Asıl olan sıhhattir; hastalık geçici olduğu, hastalanınca sağlığın değerini daha iyi anladığımız gibi, mutluluk, iyilik, sağlık dostluklar, asıl olduğu gibi belalar da iyiliğin, mutluluğun, dostluğun değerini bildiren şeylerdir.

Acı biber olmasaydı balın değeri bilinmezdi.

Netanyahu, Trump, Putin, Şi gibi kan dökücü, can alıcı, maden, element çalıcı ve petrol hırsızı ülkelerin toprağına sahip olmak için yöneticilerini tehdit edici kâfirler olmasaydı İslam bütün ülkelerde en hızlı yayılamazdı.

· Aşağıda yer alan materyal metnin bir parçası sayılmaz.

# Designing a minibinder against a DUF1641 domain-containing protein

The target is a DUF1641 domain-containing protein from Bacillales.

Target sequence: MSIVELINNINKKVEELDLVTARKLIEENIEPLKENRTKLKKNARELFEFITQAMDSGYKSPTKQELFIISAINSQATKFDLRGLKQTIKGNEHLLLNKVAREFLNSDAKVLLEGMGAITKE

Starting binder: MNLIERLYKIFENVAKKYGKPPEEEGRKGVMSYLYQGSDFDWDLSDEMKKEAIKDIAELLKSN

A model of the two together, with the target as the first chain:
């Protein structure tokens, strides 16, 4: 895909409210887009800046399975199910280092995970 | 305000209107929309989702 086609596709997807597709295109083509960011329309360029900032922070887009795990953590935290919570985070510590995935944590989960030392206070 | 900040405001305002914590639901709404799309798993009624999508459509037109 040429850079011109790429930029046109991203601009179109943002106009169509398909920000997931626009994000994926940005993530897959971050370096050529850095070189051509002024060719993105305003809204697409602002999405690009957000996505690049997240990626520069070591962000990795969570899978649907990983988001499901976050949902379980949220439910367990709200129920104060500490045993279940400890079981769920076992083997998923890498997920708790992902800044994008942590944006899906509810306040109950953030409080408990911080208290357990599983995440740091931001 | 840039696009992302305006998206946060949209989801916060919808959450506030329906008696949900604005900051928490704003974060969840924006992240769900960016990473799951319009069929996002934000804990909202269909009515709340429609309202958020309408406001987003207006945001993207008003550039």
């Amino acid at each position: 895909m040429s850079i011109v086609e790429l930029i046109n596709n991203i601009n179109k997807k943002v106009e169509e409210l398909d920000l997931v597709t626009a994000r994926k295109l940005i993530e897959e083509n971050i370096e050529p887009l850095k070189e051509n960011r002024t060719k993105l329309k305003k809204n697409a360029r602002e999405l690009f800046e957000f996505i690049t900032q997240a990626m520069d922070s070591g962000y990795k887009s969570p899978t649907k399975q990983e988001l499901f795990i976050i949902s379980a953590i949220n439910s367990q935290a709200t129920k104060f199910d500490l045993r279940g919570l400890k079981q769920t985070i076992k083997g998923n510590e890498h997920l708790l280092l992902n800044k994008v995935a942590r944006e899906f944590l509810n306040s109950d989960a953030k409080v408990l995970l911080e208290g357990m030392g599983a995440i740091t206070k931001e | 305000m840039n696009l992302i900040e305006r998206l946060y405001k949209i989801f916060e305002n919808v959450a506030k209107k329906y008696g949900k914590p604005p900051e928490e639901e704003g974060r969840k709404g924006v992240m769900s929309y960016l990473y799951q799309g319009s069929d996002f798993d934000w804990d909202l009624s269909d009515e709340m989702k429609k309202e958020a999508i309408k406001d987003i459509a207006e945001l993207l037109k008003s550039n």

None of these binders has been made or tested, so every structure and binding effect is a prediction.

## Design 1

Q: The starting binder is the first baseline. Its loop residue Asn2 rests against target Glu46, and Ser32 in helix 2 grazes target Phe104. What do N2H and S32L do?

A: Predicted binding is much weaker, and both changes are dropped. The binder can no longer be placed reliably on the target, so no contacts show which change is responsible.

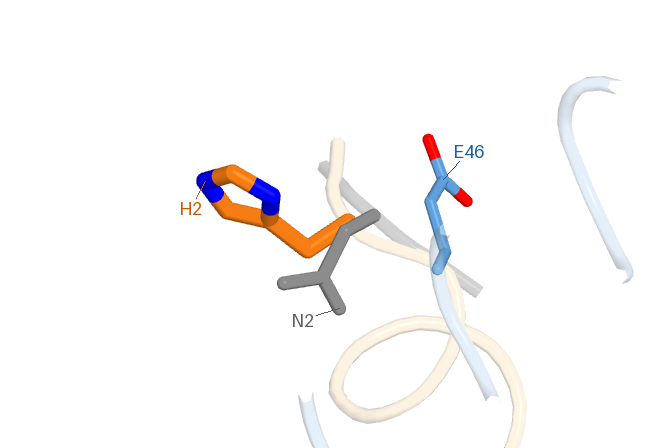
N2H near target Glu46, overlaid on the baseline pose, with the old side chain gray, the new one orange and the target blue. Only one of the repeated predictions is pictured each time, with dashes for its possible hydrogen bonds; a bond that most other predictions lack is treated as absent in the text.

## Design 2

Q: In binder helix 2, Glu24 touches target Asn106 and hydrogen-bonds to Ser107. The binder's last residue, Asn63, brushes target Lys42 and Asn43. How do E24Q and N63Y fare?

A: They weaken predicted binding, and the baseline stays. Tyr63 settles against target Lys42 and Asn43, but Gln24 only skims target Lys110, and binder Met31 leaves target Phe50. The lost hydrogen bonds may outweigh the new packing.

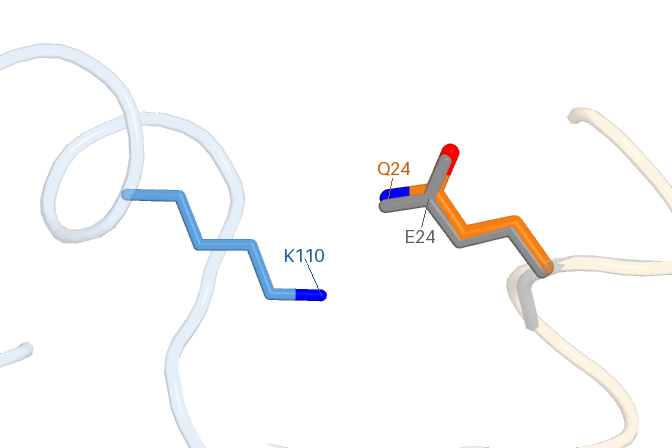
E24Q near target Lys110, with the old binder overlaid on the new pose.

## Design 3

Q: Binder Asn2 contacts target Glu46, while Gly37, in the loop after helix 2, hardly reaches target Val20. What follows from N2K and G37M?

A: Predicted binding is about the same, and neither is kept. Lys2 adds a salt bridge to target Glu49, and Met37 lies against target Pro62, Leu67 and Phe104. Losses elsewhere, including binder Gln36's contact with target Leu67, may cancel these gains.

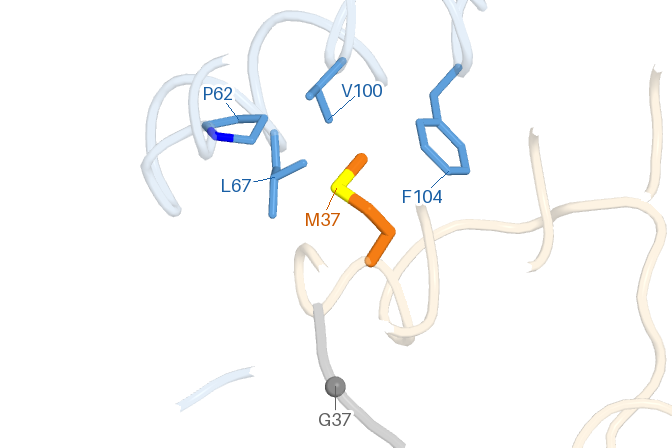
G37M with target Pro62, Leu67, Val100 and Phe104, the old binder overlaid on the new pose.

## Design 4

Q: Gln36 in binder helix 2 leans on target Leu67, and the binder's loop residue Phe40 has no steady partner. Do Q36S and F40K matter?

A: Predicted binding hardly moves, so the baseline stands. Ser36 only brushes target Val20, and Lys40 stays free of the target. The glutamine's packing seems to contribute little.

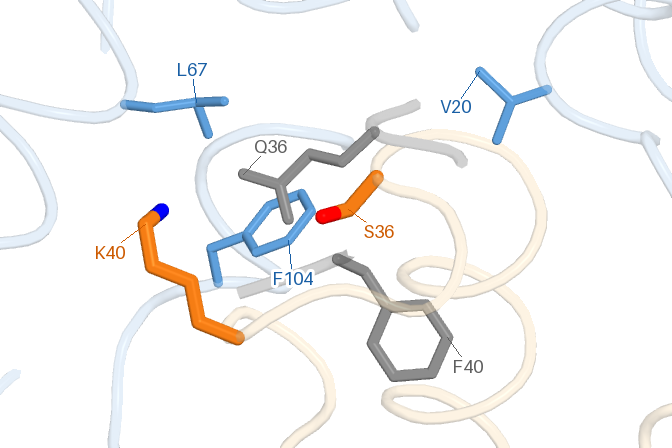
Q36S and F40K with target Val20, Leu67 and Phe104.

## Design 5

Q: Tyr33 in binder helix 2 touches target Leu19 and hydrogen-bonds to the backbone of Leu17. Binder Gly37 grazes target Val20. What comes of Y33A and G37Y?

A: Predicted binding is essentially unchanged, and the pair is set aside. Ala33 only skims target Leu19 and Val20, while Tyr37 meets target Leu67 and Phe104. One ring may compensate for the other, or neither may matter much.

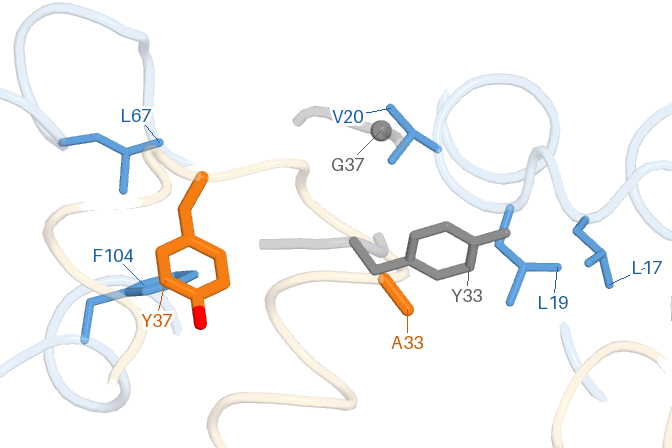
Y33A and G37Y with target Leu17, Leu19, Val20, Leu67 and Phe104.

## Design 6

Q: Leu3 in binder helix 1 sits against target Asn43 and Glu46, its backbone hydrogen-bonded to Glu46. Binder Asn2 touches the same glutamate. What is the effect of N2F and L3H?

Lokman Hekim’e sormuşlar: “Edebi kimden öğrendin?” demişler. O da, “Edepsizlerden” diye cevap vermiş.

Yararlanmasını bilene, edepsizlerin davranışları da edepli olmak isteyenlere yardımcı olur.

Onun için Rabbimiz:

لَنْ يَضُرُّوكُمْ إِلَّا أَذًى وَإِنْ يُقَاتِلُوكُمْ يُوَلُّوكُمُ الْأَدْبَارَ ثُمَّ لَا يُنْصَرُونَ

“Onlar, size ezadan başka zarar veremeyecekler. Eğer sizinle (göğüs göğse) harp ederlerse, size arkalarını dönüp kaçarlar. Sonra onlara yardım edilmez.” (Al-i İmran süresi ayet 3/111)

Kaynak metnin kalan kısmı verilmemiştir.